INTERNATIONAL HIGHER EDUCATION

NUMBER 40, SUMMER 2005

From Graduate Student to World Citizen in a Global Environment

Maresi Nerad
Maresi Nerad is professor of higher education and director of the Center for Innovation and Research in Graduate Education at the University of Washington. Address: CIRGE, M204 Miller Hall, University of Washington, Seattle, WA 98105, USA. E-mail: mnerad@u.washington.edu.


As globalization advances, societies become more dependent on information and knowledge. Knowledge societies rely on the production of knowledge, its transmission through education and training, and dissemination through communications technologies. Universities are placed in a unique position since they play a significant role in the production of new knowledge and training of future leaders. This applies particularly to doctoral education.

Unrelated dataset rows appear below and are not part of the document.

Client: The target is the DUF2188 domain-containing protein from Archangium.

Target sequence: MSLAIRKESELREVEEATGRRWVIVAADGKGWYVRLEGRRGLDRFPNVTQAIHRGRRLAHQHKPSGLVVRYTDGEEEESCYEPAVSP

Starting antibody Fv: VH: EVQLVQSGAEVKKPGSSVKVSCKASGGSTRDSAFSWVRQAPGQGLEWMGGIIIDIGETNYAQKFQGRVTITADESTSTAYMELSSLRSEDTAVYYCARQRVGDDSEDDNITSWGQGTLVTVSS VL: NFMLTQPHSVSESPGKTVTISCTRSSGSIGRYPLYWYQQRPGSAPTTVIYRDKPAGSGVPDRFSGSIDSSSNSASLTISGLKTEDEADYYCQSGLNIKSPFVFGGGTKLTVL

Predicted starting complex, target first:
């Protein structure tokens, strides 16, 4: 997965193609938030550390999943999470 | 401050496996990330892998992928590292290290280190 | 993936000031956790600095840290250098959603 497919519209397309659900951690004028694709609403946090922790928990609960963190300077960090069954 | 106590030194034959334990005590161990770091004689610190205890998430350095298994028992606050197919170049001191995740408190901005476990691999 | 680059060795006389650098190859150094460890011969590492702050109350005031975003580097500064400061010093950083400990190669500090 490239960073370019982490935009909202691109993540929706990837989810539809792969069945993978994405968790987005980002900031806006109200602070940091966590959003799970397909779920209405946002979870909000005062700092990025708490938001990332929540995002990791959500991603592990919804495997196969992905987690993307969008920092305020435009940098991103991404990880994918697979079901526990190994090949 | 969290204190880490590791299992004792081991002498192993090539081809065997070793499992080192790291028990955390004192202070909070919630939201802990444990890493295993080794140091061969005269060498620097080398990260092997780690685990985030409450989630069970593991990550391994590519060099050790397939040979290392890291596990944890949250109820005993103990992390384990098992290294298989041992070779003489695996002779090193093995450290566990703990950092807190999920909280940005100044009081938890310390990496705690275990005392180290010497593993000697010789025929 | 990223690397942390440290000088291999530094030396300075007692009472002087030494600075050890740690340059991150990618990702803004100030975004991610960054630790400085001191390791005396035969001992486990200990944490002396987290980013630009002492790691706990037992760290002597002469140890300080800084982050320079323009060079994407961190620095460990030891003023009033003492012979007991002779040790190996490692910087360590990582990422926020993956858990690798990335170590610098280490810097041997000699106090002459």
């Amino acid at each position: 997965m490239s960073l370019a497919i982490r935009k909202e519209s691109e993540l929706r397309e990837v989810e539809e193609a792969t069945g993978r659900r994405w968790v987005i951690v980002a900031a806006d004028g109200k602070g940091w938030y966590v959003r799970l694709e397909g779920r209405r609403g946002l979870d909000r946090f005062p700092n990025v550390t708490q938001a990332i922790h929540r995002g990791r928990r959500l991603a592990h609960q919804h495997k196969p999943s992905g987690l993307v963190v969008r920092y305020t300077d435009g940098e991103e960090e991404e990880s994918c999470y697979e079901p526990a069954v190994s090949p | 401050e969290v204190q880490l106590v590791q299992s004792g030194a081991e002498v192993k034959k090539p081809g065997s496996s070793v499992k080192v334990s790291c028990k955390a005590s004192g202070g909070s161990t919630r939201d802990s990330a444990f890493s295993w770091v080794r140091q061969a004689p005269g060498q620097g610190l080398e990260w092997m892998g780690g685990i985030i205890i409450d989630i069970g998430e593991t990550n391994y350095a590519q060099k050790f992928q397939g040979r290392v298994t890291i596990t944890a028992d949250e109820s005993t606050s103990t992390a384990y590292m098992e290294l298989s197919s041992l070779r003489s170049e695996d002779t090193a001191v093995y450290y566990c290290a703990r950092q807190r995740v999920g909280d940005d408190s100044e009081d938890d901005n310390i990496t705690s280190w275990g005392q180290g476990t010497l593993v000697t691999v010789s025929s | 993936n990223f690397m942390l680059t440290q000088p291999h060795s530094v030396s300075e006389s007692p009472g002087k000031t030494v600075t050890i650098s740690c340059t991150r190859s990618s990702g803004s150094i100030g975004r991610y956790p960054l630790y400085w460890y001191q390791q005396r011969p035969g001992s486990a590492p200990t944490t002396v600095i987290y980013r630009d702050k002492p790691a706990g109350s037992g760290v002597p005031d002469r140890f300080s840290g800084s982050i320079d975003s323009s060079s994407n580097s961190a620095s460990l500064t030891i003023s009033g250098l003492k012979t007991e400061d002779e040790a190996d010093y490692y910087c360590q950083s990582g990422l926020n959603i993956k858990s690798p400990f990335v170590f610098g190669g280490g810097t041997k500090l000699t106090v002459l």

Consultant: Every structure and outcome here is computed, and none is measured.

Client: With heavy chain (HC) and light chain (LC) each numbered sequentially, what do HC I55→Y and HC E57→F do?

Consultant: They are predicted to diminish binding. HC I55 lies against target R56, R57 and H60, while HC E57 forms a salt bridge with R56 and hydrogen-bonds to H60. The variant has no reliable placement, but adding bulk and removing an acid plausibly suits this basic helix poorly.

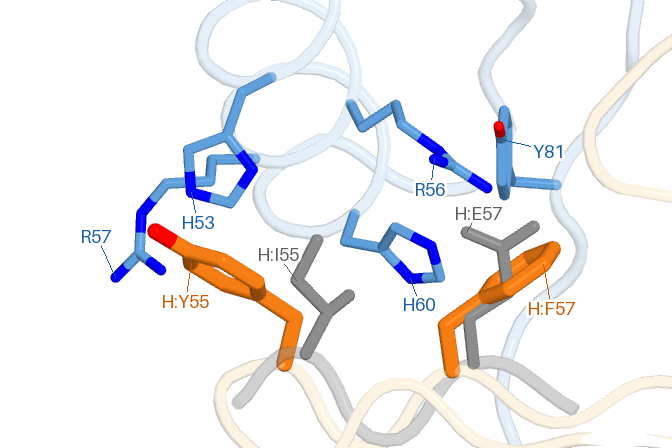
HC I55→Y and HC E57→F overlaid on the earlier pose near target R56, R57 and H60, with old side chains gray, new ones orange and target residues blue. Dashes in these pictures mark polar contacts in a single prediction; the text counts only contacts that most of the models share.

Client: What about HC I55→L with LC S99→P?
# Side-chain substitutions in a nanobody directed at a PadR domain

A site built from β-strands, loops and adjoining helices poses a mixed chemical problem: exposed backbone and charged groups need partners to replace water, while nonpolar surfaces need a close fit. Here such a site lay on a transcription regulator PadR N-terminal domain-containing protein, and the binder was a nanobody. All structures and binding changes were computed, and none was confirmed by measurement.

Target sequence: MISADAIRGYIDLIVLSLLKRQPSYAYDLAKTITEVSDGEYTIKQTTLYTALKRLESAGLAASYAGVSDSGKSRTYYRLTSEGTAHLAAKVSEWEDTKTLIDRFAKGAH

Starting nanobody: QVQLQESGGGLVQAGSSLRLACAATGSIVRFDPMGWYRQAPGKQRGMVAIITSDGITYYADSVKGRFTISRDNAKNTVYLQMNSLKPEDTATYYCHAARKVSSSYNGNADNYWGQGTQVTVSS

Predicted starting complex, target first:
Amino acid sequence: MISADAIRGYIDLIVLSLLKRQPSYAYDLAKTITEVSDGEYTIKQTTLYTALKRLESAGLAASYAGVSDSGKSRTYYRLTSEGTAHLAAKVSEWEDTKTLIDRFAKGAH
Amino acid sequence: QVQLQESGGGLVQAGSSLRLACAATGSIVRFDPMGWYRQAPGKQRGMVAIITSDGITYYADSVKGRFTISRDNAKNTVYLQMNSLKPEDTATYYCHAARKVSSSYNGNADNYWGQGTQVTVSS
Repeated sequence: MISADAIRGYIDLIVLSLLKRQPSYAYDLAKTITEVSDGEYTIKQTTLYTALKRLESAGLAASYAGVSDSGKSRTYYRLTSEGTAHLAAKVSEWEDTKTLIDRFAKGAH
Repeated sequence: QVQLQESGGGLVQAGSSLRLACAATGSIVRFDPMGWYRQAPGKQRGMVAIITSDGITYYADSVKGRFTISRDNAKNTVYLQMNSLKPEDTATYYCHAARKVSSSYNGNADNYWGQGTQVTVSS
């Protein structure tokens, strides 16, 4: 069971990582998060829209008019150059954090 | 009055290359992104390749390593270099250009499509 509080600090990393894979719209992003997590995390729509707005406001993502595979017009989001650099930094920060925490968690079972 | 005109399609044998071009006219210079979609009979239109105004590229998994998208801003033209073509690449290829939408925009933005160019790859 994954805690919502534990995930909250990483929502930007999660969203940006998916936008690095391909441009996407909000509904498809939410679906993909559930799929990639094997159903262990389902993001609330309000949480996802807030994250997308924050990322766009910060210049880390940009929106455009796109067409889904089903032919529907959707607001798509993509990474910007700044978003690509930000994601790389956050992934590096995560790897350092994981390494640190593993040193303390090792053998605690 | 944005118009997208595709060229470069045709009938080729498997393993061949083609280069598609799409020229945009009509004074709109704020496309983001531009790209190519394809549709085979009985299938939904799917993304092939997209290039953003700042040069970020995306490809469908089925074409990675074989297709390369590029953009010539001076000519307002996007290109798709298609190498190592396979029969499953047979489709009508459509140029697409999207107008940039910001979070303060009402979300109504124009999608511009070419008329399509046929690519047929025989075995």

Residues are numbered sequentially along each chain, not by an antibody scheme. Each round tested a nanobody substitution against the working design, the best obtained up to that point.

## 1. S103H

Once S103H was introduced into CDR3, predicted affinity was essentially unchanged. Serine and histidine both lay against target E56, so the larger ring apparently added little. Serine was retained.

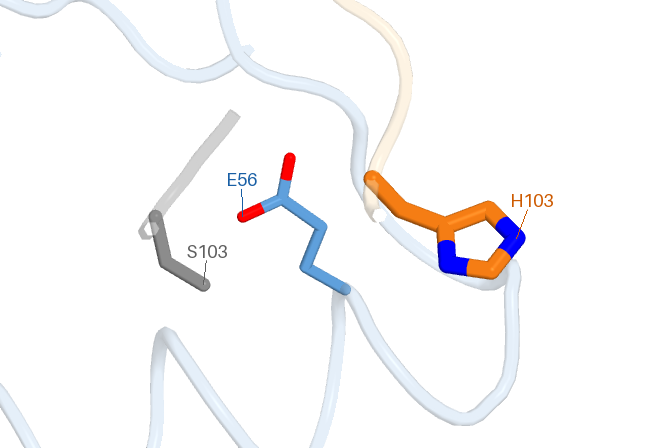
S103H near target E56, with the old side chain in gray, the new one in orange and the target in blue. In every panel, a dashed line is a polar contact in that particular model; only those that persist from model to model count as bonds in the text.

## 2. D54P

Responding to the competitive pressures of globalization, several countries have introduced and implemented innovative structures for the training of doctoral students. Examples of these new structures include the German Graduiertenkolleges; the Australian Cooperative Research Centre Training programs; and the National Science Foundation's (NSF's) Integrated Graduate Education and Research Trainee Programs (IGERTs). The new structures often share many characteristics: They are often problem- and theme-based, rather than disciplinary in orientation; engage in multidisciplinary research connected to the outside world; provide professional socialization through multiple mentoring; offer professional skills training in such areas as making presentations, teaching, publishing, and grant-writing skills; place team work as a required component of the program; and include of international components and collaborations.

Evaluating Ph.D. Programs
One way to envision the prospects of Ph.D.s in the future is to consider whether existing programs are suitable for a knowledge-based society and to evaluate the emerging forms of doctoral education. The Center for Innovation and Research in Graduate Education (CIRGE) at the University of Washington is establishing an empirical base for assessing both existing doctoral programs and innovative ones, through studies of Ph.D. recipients. CIRGE is also directing efforts to evaluate U.S. NSF—funded innovative doctoral programs—the IGERT programs. The evaluation focuses on whether the programs are appropriate for the demands of the new economy and address the issues that have been at the forefront of current debates about graduate education since the 1990s.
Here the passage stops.